VI. THE SAINTS
Religion in Japan—The transformation of Buddhism—The priests—Sceptics
That same devotion which speaks in patriotism and love, in affection for parents, children, mate and fatherland, inevitably sought in the universe as a whole some central power to which it might attach itself in loyalty, and through which it might derive some value and significance larger than one person, and more lasting than one life. The Japanese are only a moderately religious people—not profoundly and overwhelmingly religious like the Hindus, nor passionately and fanatically religious like the tortured saints of medieval Catholicism or the warring saints of the Reformation; and yet they are distinctly more given to piety and prayer, and a happy-ending philosophy, than their sceptical cousins across the Yellow Sea.

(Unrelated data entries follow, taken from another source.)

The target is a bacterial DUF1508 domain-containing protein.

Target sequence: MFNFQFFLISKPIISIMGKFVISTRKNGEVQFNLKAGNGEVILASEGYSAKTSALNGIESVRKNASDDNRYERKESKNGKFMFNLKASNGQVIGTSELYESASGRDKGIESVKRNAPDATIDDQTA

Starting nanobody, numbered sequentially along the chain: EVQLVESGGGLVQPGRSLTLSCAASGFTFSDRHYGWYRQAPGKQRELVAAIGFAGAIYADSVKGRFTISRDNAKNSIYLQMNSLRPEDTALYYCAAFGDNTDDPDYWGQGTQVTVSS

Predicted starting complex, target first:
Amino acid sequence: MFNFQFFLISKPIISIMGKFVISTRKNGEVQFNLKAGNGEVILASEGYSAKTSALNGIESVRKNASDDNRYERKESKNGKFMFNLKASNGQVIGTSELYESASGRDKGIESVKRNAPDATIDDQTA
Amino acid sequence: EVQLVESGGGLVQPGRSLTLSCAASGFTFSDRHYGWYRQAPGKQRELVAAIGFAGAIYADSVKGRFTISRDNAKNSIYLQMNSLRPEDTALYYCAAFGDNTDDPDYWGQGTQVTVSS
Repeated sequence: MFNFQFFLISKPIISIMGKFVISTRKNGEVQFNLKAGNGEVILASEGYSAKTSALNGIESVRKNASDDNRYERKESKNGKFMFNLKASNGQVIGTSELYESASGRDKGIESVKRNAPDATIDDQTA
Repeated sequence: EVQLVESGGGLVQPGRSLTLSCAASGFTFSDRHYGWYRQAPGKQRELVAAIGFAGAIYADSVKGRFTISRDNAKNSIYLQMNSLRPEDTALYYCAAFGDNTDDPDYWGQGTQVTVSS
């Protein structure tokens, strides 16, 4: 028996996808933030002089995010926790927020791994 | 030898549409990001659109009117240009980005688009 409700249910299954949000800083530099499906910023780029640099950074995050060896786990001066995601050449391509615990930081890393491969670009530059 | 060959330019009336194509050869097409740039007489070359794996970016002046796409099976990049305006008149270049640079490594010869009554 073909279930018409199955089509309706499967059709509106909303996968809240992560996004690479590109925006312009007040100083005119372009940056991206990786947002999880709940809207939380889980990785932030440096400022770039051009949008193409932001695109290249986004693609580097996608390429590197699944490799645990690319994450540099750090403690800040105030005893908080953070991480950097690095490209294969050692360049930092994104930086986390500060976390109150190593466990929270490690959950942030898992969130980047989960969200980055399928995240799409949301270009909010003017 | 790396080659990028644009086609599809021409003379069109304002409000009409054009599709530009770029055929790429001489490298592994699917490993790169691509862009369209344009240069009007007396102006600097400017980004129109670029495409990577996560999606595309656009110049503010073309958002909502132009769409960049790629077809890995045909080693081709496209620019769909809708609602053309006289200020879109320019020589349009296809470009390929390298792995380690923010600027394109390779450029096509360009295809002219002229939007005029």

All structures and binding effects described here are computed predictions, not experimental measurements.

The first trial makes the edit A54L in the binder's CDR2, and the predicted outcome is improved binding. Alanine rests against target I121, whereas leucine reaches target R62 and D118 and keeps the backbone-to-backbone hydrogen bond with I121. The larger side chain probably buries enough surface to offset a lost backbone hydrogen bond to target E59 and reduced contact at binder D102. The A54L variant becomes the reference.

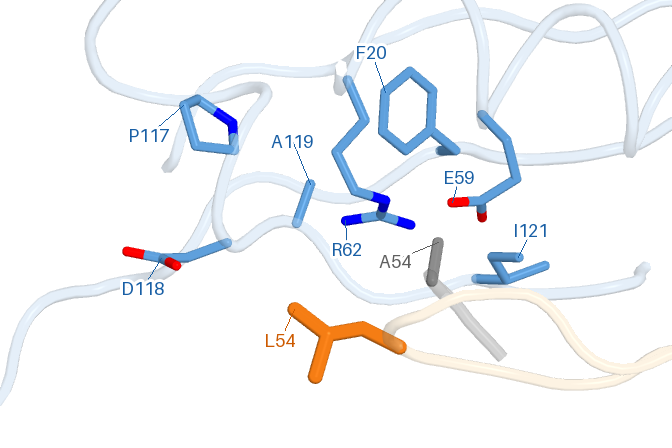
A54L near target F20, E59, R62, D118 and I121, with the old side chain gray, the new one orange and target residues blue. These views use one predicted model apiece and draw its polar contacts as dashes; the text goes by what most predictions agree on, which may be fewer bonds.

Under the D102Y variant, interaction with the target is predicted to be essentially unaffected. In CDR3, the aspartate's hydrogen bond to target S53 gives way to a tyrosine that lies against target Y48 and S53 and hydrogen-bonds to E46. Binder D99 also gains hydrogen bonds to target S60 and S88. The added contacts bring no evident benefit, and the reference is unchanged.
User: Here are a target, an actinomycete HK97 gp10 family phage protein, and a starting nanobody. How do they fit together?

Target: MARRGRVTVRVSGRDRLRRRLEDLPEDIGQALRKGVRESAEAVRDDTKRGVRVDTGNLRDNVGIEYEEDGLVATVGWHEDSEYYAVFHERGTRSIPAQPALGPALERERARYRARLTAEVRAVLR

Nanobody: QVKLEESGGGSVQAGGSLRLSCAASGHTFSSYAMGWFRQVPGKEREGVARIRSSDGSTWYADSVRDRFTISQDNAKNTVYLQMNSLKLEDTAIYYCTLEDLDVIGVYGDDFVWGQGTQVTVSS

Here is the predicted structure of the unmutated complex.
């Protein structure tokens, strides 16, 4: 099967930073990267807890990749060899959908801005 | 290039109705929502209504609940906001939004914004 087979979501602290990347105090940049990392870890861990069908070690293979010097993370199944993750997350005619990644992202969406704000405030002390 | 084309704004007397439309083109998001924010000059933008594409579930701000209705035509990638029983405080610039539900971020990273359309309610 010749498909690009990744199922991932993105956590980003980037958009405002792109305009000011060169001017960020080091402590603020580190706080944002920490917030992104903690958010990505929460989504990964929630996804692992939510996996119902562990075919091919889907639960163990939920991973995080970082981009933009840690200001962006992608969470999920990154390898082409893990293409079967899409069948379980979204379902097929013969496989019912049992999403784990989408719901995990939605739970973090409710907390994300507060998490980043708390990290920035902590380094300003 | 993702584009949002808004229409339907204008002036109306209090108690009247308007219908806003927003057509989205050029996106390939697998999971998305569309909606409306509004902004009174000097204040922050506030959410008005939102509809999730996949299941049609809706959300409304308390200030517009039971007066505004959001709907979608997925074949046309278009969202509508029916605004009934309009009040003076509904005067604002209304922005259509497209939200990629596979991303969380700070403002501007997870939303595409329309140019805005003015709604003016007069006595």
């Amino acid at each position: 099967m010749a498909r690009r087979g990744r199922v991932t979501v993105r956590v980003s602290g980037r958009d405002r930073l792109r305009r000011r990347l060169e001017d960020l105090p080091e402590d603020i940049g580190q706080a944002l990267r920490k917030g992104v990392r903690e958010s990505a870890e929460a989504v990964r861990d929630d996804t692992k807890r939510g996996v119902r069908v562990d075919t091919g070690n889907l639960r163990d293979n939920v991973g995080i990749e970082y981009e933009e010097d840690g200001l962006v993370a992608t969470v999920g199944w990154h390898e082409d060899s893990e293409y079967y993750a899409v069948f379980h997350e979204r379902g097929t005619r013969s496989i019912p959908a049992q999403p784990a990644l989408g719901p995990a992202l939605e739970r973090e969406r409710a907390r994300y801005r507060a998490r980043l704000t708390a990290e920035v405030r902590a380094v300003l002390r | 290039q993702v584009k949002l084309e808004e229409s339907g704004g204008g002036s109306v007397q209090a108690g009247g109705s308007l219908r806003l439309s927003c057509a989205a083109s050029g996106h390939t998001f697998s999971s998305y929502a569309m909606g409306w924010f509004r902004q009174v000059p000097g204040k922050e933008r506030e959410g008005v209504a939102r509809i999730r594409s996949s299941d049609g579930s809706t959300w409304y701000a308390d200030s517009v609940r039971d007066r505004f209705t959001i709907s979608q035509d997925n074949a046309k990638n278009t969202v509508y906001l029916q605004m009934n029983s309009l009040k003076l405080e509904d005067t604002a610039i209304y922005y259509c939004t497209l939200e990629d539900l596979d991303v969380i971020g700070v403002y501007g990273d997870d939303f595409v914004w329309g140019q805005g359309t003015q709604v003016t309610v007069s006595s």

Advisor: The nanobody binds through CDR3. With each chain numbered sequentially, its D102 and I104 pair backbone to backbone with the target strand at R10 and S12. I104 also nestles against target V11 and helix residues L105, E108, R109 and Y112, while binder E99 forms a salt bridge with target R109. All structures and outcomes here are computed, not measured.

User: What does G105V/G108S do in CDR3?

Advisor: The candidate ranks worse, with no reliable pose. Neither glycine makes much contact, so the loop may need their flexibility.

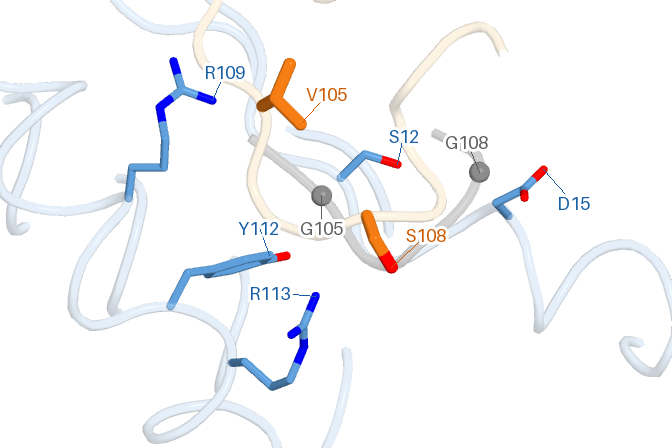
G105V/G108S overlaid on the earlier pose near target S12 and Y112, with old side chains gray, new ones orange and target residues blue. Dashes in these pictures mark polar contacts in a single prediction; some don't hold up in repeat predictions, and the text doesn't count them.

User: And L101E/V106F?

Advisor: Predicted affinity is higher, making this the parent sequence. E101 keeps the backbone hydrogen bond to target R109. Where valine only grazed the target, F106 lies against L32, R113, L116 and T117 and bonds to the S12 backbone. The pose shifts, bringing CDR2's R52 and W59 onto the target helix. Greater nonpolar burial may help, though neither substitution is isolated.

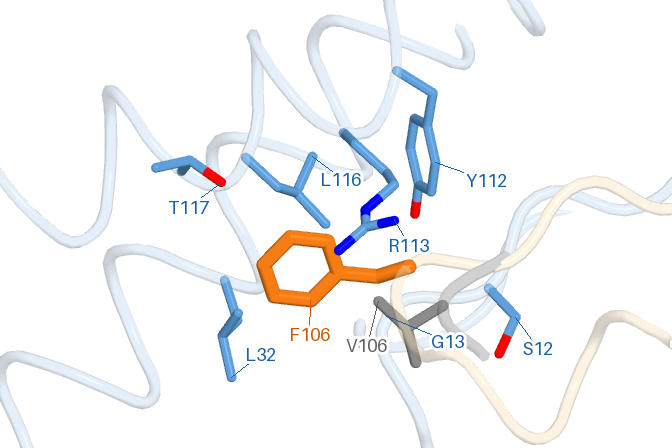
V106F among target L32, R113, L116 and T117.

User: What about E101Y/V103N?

Buddhism came from its founder a cloud of pessimistic exhortation, inviting men to death; but under the skies of Japan it was soon transformed into a cult of protecting deities, pleasant ceremonies, joyful festivals, Rousseauian pilgrimages, and a consoling paradise. It is true that there were hells too in Japanese Buddhism—indeed, one hundred and twenty-eight of them, designed for every purpose and enemy. There was a world of demons as well as of saints, and a personal Devil (Oni) with horns, flat nose, claws and fangs; he lived in some dark, northeastern realm, to which he would, now and then, lure women to give him pleasure, or men to provide him with proteins.92 But on the other hand there were Bodhisattwas ready to transfer to human beings a portion of the grace they had accumulated by many incarnations of virtuous living; and there were gracious deities, like Our Lady Kwannon and the Christlike Jizo, who were the very essence of divine tenderness. Worship was only partly by prayer at the household altars and the temple shrines; a large part of it consisted of merry processions in which religion was subordinated to gayety, and piety took the form of feminine fashion-displays and masculine revelry. The more serious devotee might cleanse his spirit by praying for a quarter of an hour under a waterfall in the depth of winter; or he might go on pilgrimages from shrine to shrine of his sect, meanwhile feasting his soul on the beauty of his native land. For the Japanese could choose among many varieties of Buddhism: he might seek self-realization and bliss through the quiet practices of Zen (“meditation”); he might follow the fiery Nichiren into the Lotus Sect, and find salvation through learning the “Lotus Law”; he might join the Spirit Sect, and fast and pray until Buddha appeared to him in the flesh; he might be comforted by the Sect of the Pure Land, and be saved by faith alone; or he might find his way in patient pilgrimage to the monastery of Koyasan, and attain paradise by being buried in ground made holy by the bones of Kobo Daishi, the great scholar, saint and artist who, in the ninth century, had founded Shingon, the Sect of the True Word.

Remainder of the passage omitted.